Tuesday, 12 July 2016: 09:30
Location: Prominentenzimmer (Main Building)
Oral Presentation
Jonathan BEACHAM, Lancaster University, United Kingdom
This paper draws upon empirical research undertaken with ‘alternative’ and ‘local’ food networks in Lancashire, England, in aiming to explore the discourses and practices employed by lay actors in constituting their moral relation to food in the context of economic austerity. Since its onset in Europe, it has become clear that austerity ought not to be merely understood as a neutral backdrop to sociality but must instead be interpreted as an active political programme reconfiguring subjectivity and lived experiences in diverse ways. Indeed, food occupies an unusual position in the social sciences: in one sense, it is one of the few anthropologically universalisable aspects of life in that everyone requires nutrition in order to live. In another sense, it is a hugely volatile category and understandings around food vary drastically over the course of history.
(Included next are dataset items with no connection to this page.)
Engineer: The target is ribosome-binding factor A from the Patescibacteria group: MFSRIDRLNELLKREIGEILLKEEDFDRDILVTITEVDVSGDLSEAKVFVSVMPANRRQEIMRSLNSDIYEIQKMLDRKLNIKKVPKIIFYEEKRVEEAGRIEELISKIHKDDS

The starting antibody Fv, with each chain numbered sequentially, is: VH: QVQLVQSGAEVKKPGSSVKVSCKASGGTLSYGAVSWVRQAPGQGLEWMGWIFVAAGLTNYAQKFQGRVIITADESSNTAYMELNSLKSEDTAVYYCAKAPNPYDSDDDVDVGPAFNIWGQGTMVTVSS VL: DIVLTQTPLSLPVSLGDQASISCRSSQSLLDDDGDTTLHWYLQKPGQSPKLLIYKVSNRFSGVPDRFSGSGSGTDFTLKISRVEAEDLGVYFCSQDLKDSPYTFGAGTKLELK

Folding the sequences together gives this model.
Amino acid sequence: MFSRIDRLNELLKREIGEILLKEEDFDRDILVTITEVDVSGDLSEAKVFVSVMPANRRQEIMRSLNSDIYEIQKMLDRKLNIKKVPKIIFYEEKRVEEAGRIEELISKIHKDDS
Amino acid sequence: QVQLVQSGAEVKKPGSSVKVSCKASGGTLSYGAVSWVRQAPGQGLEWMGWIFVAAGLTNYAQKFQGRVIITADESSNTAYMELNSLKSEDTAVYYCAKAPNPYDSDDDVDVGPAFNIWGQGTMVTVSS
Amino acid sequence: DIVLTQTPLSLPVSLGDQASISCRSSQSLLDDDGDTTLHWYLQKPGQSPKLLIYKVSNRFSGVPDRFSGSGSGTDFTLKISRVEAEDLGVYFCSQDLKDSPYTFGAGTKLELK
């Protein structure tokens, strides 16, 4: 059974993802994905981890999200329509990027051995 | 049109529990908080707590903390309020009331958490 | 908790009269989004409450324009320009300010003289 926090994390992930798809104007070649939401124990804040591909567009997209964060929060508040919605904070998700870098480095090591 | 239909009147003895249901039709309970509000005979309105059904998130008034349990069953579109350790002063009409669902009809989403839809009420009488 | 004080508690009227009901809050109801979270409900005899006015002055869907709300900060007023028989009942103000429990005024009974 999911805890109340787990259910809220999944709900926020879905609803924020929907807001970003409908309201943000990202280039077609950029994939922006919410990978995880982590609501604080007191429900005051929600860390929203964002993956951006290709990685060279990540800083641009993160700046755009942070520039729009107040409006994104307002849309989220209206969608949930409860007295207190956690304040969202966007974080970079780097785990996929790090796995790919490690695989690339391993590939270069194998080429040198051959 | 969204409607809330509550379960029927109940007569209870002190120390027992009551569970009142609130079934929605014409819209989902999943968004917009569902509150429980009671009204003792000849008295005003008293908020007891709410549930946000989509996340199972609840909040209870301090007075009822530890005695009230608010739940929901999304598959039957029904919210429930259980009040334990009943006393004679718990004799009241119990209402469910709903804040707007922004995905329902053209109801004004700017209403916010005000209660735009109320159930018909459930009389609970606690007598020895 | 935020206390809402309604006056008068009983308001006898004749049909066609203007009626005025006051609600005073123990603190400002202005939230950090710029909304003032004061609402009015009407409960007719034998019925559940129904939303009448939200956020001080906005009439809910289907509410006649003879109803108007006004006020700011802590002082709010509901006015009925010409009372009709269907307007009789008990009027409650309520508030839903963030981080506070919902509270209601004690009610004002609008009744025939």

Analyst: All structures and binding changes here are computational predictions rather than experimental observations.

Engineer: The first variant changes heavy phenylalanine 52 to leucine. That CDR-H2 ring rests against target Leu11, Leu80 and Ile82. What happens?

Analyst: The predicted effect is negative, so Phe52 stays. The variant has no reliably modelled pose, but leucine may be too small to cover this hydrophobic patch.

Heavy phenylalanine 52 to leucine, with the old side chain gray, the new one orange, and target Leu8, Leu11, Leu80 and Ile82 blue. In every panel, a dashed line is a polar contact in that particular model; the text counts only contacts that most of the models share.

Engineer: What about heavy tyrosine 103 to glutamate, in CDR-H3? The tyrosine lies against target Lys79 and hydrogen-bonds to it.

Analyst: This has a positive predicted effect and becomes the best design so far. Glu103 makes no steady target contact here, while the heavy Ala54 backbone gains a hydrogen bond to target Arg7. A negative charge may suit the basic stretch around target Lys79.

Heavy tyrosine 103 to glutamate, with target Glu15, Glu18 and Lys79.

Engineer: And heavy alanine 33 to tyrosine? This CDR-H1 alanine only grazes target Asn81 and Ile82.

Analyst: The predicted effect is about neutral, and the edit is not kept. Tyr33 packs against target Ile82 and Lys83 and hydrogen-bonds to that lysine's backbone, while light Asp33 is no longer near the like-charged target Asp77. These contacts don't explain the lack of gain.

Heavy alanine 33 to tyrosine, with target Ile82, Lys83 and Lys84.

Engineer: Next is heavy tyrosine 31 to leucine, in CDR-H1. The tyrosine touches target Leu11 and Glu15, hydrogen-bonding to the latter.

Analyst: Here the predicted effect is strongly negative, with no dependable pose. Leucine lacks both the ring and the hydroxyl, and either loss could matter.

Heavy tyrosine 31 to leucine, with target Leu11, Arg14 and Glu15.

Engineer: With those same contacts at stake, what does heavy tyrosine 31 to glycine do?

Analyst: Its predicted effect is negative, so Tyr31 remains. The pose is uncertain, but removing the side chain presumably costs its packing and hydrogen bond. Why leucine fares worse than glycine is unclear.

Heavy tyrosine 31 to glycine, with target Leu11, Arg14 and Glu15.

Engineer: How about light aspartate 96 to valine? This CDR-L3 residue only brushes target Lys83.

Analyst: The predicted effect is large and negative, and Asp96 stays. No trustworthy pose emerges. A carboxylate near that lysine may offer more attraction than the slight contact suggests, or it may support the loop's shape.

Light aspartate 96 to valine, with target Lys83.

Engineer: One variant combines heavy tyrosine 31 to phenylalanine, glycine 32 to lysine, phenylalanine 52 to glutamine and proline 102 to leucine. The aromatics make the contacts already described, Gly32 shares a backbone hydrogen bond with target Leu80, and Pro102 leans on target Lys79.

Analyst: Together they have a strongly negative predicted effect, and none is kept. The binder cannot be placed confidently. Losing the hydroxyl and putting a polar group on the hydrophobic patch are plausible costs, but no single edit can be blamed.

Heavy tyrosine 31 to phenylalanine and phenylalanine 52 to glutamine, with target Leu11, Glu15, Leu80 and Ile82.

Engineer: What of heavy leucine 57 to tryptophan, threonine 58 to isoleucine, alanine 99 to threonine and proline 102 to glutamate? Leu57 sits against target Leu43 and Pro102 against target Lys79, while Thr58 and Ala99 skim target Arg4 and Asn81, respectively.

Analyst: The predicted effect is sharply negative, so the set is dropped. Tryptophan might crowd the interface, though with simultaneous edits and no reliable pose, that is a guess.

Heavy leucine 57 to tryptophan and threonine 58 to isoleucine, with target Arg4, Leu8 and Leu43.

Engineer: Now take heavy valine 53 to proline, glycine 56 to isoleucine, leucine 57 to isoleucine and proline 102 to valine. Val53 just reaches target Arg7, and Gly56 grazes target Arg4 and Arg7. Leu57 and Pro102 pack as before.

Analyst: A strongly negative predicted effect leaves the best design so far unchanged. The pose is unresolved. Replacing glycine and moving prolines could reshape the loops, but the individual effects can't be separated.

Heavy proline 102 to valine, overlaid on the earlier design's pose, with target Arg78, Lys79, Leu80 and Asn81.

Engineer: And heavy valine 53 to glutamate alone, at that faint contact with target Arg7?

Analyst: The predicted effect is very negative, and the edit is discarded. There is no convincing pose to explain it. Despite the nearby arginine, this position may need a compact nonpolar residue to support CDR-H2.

As such, it remains an important device in thinking through the ways in which social, political and economic orderings and regimes intersect the moral questions and implications that are complexly interwoven into our affective experiences of food. Drawing particularly on perspectives from Marxian political ecology and my own empirical research, I argue that austerity has served to create new ways of thinking about the moral dimensions of food in the creation of divergent futures. As such, food has become awkwardly balanced both as a tool that serves to explicate people’s moral responsibility and generosity to (tangible and intangible) Others but also a field in which discourses of asceticism, thrift and self-sufficiency are drawn upon and privileged at a cultural level in the creation of better, seemingly more sustainable, food futures. I conclude this paper by discussing these ambivalences around food with relation to wider identifiable shifts in global agro-food systems.